The Writer Who Will Help You Finish Your Novel is on Facebook
Posted: September 6, 2010
Tags: tools, community, William Wordsworth, social media, workshop
Hundreds of writers keep up with their readers on Mark Zuckerberg’s social networking site; Paul Harding is on Facebook, Susan Orlean is on Facebook, Jericho Brown is on Facebook. We writers have been told that having a presence on Facebook will help increase our readership, but will it help us hone our craft?
When a reader imagines a writer at work he may call up the image of a gentle genius alone in a rickety garret, candle flickering against the damp. But the writer’s vocation requires less of a sudden stroke of solitary insight than it does perseverance, collaboration and community.

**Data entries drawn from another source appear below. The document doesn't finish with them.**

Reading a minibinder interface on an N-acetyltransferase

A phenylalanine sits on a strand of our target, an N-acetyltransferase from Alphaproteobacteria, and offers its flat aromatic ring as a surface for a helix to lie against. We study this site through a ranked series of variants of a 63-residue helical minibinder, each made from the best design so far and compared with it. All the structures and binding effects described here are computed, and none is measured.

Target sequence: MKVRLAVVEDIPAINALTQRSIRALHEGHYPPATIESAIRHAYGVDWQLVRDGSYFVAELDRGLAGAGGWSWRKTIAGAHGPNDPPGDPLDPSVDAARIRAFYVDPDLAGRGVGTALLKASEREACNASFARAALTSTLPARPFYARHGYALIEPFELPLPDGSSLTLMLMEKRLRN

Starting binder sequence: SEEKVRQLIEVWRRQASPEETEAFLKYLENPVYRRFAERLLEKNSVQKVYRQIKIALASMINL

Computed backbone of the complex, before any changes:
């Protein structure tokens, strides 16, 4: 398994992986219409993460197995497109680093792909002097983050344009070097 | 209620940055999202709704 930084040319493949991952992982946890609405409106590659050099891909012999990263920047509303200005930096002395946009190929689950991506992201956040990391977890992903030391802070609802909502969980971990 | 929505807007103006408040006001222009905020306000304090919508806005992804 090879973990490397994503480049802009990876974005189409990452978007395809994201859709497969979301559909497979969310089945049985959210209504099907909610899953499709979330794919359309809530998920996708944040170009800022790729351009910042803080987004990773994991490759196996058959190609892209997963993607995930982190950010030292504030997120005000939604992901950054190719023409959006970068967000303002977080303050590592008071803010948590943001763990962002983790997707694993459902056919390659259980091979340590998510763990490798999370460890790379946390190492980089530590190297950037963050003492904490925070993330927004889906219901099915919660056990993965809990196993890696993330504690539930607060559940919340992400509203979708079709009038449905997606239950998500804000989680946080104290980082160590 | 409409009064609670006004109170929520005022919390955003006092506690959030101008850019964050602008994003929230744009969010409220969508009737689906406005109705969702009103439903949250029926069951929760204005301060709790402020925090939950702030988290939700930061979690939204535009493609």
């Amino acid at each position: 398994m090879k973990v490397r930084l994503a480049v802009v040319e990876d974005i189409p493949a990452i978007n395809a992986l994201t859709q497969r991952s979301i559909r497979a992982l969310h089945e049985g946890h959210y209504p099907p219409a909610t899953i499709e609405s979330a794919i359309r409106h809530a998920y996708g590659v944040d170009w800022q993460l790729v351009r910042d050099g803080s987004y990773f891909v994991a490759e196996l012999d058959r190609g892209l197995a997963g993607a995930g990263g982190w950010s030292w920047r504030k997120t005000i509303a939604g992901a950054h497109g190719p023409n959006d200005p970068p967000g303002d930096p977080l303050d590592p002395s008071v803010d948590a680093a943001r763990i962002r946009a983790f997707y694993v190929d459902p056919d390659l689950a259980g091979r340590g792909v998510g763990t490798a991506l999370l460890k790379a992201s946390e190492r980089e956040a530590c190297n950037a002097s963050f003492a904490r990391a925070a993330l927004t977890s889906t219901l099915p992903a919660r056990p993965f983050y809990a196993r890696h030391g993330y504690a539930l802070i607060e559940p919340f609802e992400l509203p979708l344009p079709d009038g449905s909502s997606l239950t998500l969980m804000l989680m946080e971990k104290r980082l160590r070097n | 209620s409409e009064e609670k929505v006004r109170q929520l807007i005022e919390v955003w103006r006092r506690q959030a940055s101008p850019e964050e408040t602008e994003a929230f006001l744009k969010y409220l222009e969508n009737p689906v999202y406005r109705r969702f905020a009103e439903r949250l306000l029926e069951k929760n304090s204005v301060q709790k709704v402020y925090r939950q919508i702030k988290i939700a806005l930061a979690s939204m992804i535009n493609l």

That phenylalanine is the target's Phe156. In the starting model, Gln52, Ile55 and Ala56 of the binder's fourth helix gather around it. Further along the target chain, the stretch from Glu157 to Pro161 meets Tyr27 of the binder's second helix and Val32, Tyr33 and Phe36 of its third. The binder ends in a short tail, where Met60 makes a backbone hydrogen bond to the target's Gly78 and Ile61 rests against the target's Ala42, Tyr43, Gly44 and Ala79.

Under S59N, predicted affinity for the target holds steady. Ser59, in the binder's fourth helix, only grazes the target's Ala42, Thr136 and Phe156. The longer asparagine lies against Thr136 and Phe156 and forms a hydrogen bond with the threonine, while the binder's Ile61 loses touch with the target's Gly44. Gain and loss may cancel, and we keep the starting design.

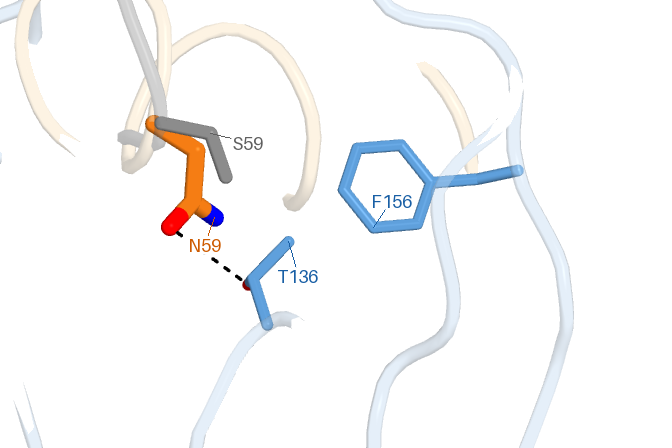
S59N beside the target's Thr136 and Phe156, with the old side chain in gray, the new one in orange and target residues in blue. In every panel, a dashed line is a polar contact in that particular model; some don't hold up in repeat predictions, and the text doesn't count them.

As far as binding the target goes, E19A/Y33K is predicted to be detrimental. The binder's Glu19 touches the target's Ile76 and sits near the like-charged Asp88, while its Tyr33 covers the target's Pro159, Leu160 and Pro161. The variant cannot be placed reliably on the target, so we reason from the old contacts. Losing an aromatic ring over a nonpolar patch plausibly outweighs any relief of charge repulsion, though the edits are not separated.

Performing artists pool their skills to produce a performance. From lighting design to choreography, costumes to continuity, a project’s success depends on its collaborators. Literature is likewise woven from the weft of a writer’s language drawn through the warp of his community. Two or three dedicated readers and a shelf of annotated novels with broken spines may be the quietest jewels in the writer’s crown, but they are his most precious.
Putting words to the page may happen in solitude but the volumes of correspondence from one writer to another are evidence that ideas incubated in the writer’s mind are warmed by conversation with a sympathetic reader.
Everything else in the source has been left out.